Solving problems can be a very rewarding job. Few things beat the feeling of accomplishment after getting rid of a particularly nasty problem, causing lots of incidents over a long period of time. There are times, however, when countless hours spent on analysis seem to go to waste. Either you do not have a solution, or you have it, but it is unlikely it will ever be implemented.

Such situations can happen if a problem of low impact for example. Few incidents that happen do not warrant continuation of analysis due to costs involved. Another example would be a problem turned to known error -- with identified root cause and a workaround. It could potentially stay that way for a long time if the workaround is cheap to implement and sustain and the permanent solution - expensive.

So what to do with your problems? You do not want your Problem Management KPIs to start degrading by keeping the problem open of too long. There are a couple of ways to handle it. One way, which I personally do not prefer, is to close the problem.

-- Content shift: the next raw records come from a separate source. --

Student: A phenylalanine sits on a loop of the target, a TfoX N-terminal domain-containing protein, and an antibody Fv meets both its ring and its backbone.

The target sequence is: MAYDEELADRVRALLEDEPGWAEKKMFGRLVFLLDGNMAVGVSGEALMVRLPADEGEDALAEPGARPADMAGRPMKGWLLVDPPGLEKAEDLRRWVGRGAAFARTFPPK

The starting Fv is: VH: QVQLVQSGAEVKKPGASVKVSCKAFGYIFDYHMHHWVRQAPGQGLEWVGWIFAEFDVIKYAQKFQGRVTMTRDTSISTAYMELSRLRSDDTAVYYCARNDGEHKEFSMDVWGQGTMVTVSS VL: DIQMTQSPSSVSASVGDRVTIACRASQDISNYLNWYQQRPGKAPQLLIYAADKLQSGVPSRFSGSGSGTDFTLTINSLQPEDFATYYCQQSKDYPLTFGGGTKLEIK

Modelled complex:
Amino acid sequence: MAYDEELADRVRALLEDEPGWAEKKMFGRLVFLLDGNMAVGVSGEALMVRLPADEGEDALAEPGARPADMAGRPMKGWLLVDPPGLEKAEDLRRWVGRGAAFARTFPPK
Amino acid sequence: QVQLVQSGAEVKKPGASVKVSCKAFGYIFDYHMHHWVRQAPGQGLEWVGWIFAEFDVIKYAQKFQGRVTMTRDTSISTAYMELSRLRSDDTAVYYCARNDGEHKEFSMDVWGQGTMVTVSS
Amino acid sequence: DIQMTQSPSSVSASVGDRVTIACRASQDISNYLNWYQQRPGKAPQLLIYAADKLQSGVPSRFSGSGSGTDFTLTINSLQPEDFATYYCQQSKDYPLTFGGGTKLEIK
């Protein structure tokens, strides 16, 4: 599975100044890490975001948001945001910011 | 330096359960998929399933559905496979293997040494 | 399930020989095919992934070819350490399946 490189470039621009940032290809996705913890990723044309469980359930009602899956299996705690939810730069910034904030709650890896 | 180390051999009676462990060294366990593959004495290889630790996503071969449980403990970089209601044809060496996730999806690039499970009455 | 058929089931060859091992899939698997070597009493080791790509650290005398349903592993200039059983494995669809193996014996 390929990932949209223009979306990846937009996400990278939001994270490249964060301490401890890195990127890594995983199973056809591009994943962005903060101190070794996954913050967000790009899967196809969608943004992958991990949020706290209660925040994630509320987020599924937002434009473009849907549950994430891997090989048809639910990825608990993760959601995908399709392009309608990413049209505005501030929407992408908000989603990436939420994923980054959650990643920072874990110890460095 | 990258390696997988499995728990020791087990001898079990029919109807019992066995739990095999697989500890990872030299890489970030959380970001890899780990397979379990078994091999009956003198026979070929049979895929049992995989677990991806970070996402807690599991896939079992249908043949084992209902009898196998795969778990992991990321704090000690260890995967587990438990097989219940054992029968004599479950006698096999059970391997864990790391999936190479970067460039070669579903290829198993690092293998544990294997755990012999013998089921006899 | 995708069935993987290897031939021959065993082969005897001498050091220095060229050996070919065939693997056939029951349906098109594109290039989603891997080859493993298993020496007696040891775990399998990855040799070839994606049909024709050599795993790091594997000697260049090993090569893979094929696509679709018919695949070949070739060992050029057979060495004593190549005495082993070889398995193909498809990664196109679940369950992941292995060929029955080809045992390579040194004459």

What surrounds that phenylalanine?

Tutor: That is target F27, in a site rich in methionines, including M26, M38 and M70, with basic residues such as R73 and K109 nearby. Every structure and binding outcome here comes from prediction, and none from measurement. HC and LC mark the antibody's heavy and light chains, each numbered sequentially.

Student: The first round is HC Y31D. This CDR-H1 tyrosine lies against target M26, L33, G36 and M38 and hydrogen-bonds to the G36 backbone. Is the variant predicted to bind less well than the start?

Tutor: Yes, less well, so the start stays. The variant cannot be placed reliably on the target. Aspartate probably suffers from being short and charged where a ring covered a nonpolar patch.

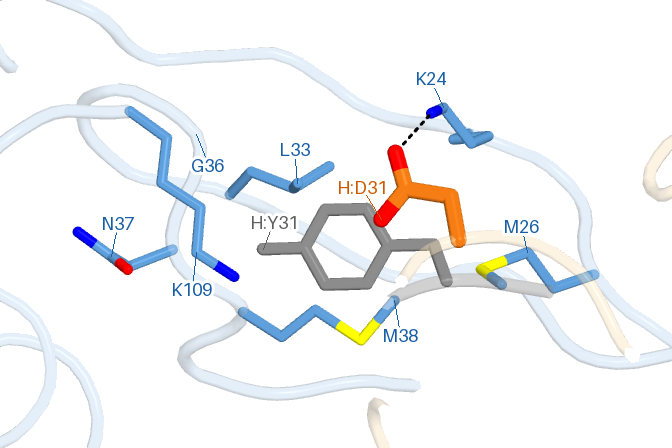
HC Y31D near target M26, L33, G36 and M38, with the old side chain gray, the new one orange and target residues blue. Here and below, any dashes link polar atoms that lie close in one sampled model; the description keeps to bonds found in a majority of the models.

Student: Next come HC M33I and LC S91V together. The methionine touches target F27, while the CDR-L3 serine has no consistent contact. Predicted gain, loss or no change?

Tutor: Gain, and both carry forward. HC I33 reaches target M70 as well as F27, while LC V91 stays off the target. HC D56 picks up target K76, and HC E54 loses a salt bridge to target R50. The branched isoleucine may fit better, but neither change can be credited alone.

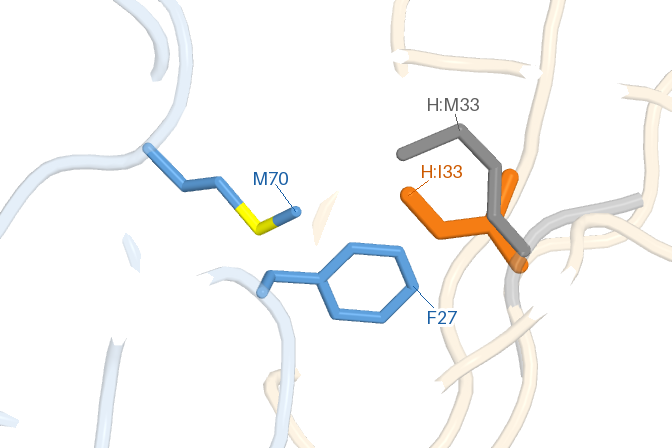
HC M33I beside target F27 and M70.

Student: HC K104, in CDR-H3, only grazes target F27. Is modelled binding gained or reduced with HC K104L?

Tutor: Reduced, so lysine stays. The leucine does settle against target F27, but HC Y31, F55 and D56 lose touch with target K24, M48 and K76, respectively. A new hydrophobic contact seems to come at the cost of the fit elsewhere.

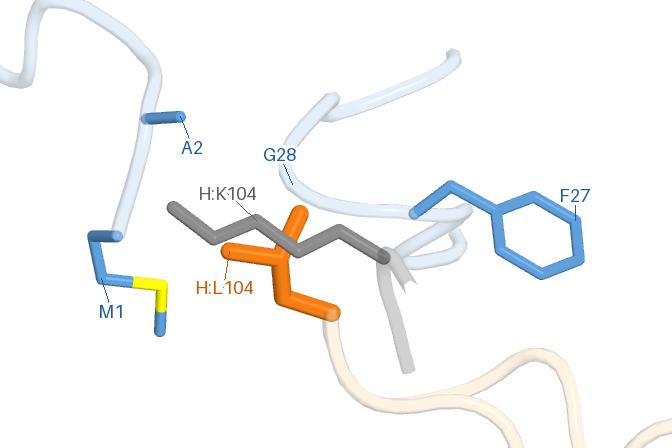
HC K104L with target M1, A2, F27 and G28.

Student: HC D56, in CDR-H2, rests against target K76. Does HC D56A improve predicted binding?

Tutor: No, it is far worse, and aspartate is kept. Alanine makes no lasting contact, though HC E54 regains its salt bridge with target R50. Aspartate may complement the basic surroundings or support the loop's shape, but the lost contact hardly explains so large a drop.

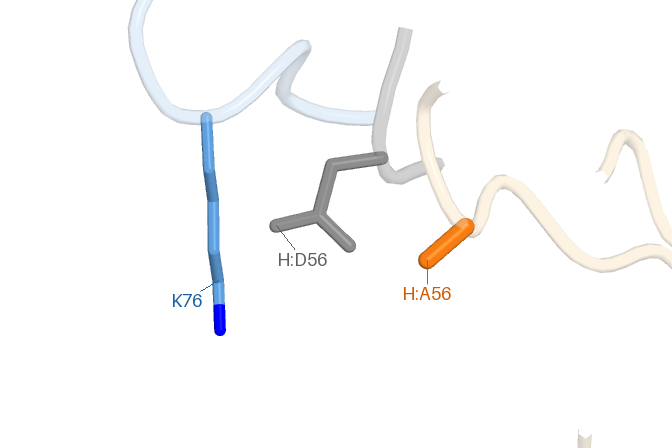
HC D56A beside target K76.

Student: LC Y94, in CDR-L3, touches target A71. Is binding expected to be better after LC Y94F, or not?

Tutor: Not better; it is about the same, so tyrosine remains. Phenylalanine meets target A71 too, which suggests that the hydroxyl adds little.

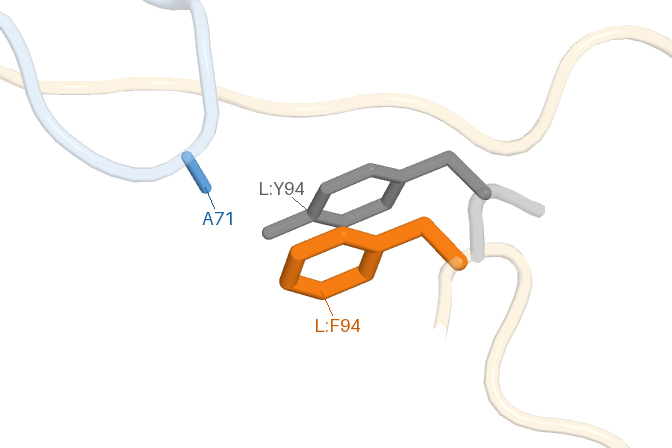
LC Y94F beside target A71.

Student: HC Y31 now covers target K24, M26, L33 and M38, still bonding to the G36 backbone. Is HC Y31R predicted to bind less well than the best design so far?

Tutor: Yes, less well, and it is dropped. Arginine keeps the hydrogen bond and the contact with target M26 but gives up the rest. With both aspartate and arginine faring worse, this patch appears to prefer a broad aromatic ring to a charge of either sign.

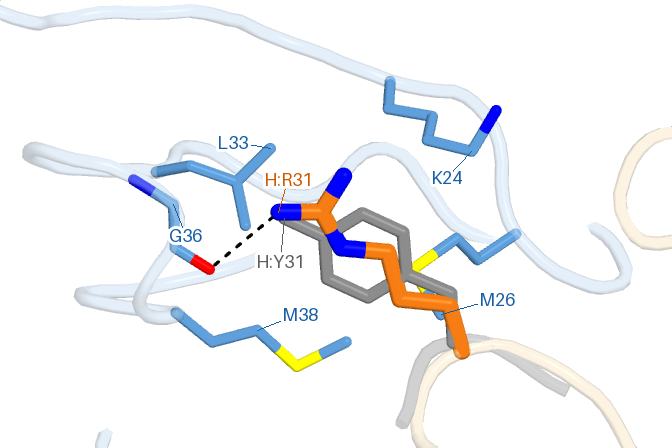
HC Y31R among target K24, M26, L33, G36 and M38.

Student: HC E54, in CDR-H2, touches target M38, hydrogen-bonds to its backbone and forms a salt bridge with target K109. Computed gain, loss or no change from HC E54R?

Some organizations do it, but I feel it is like swiping your dust under the carpet. The problem does not disappear because you close it. You just lose visibility of it.

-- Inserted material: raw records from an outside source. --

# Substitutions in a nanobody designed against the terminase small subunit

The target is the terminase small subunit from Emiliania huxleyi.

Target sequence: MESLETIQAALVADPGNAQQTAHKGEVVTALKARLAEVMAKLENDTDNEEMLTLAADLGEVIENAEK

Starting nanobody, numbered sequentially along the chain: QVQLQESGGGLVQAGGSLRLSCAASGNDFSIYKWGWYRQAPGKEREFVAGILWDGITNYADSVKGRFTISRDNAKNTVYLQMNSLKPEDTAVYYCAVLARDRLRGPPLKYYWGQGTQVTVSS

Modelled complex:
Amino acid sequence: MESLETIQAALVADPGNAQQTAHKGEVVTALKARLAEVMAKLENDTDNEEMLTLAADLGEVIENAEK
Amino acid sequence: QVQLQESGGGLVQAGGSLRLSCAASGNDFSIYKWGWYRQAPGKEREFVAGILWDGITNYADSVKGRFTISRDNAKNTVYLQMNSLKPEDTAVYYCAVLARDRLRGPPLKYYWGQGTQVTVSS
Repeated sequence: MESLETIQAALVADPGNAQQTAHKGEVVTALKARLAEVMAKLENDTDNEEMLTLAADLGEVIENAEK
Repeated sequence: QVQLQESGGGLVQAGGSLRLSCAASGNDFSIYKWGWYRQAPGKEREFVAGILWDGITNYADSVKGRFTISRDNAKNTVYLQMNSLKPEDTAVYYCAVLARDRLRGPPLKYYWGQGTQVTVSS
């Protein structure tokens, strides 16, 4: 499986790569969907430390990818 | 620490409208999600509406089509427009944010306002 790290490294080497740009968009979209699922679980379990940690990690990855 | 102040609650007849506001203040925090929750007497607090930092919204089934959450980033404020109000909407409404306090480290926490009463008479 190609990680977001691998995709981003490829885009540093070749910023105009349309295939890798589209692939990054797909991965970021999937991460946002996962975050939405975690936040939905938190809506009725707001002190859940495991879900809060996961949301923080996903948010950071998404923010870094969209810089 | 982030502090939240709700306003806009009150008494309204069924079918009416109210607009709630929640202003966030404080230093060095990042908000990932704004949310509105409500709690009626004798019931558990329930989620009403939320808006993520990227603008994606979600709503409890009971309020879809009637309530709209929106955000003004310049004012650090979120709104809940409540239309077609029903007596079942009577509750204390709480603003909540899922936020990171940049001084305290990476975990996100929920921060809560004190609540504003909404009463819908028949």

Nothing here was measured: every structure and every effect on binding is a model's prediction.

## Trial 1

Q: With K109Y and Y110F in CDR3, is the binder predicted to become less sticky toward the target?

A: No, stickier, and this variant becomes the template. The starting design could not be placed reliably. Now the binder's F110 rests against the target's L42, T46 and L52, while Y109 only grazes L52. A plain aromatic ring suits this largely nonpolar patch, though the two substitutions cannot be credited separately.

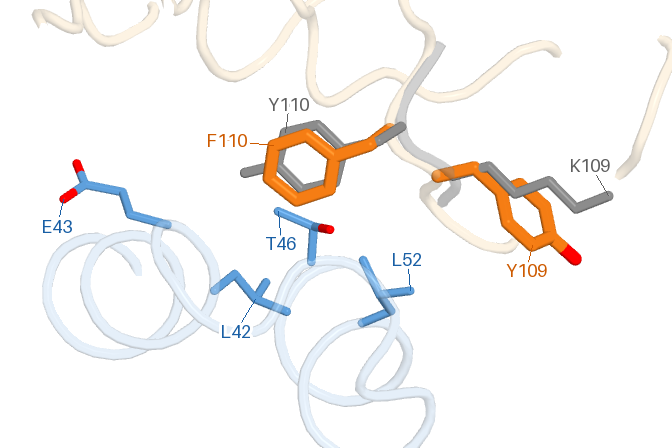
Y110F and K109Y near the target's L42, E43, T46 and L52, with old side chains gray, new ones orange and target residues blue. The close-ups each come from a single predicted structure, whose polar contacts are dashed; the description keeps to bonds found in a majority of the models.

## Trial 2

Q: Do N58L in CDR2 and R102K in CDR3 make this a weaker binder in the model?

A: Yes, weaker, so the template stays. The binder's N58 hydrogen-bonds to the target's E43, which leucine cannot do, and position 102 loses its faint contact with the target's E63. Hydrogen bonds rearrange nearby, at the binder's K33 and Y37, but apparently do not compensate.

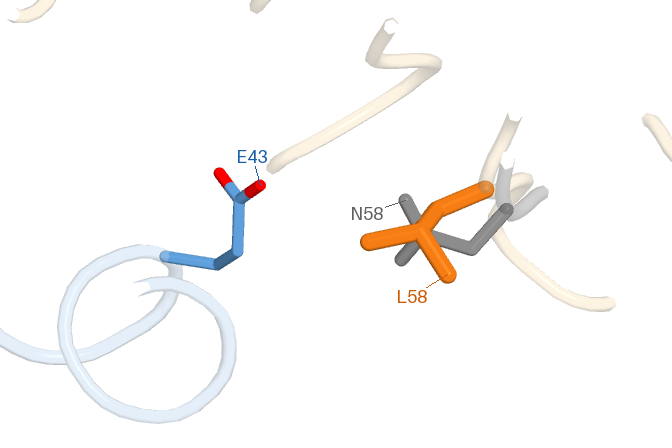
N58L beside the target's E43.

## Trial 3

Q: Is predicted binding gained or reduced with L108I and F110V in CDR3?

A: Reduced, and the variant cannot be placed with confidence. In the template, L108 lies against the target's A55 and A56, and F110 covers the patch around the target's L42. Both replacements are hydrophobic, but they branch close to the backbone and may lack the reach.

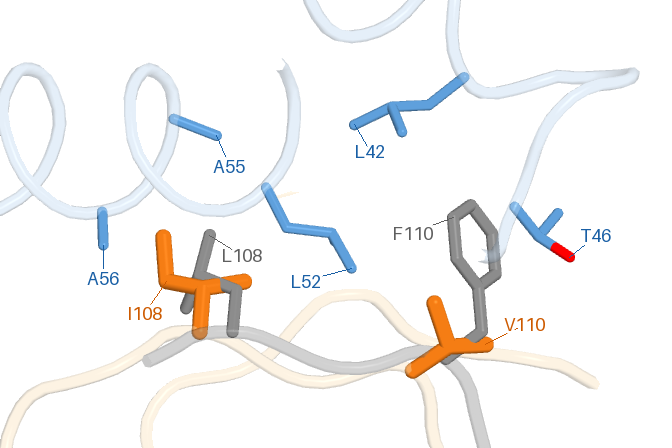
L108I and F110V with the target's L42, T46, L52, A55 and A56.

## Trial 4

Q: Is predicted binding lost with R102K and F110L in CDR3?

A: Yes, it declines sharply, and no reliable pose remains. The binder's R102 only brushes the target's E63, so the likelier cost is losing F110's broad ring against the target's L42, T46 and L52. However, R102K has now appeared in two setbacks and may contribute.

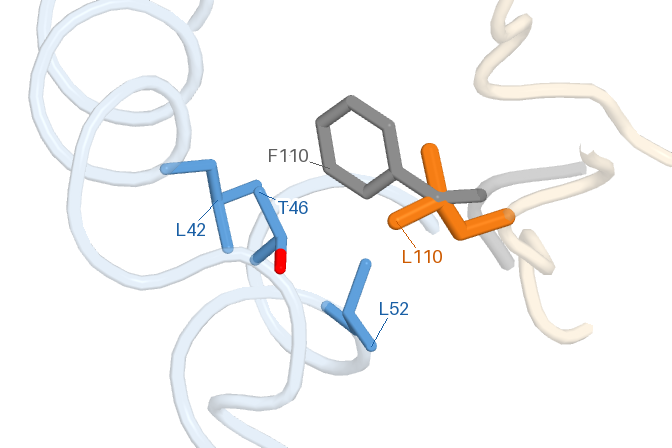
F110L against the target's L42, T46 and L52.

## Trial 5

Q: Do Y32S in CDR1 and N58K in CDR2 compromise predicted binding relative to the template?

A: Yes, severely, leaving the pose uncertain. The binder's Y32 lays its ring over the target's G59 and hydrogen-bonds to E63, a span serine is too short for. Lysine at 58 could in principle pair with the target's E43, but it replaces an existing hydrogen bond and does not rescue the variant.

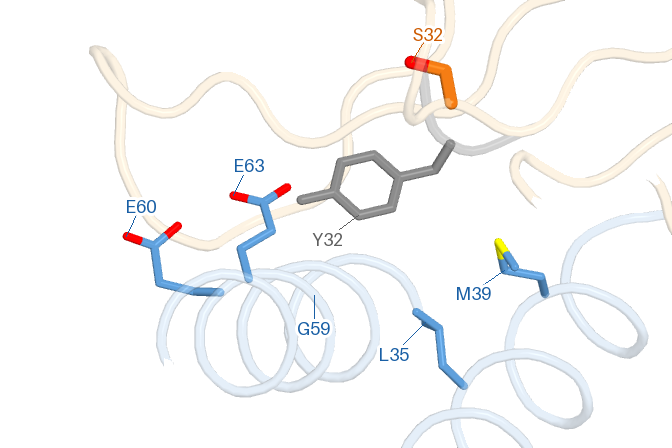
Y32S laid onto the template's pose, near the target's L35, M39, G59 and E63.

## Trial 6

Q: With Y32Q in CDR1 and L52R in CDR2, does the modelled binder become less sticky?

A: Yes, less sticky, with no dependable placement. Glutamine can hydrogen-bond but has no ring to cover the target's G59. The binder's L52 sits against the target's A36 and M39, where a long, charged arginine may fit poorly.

Another approach would be to keep the problem open. This way you have the visibility, but the issue is, that you will continue to come back to this problem much too often. You will get frustrated with your lack of ability to resolve it. You will also get frustrated that it influences your KPIs and you have to explain why that is on every single meeting with the management.

So, there is a third way. Create an additional status for problems which are not resolved, but which you deliberately have stopped working on. Call it a "dead end" for example. This way, you clearly differentiate between solved problems and those "put in the fridge". You may choose to revisit your hibernated problems in half a year, or even later. You will have an easy way of filtering them out from the rest. You will also be able to exclude the dead-end problems from your ongoing reporting of problems in progress.

I have applied this approach successfully on a number of occasions. Let me know how it works in your environment. It may be a nice way out of this little predicament.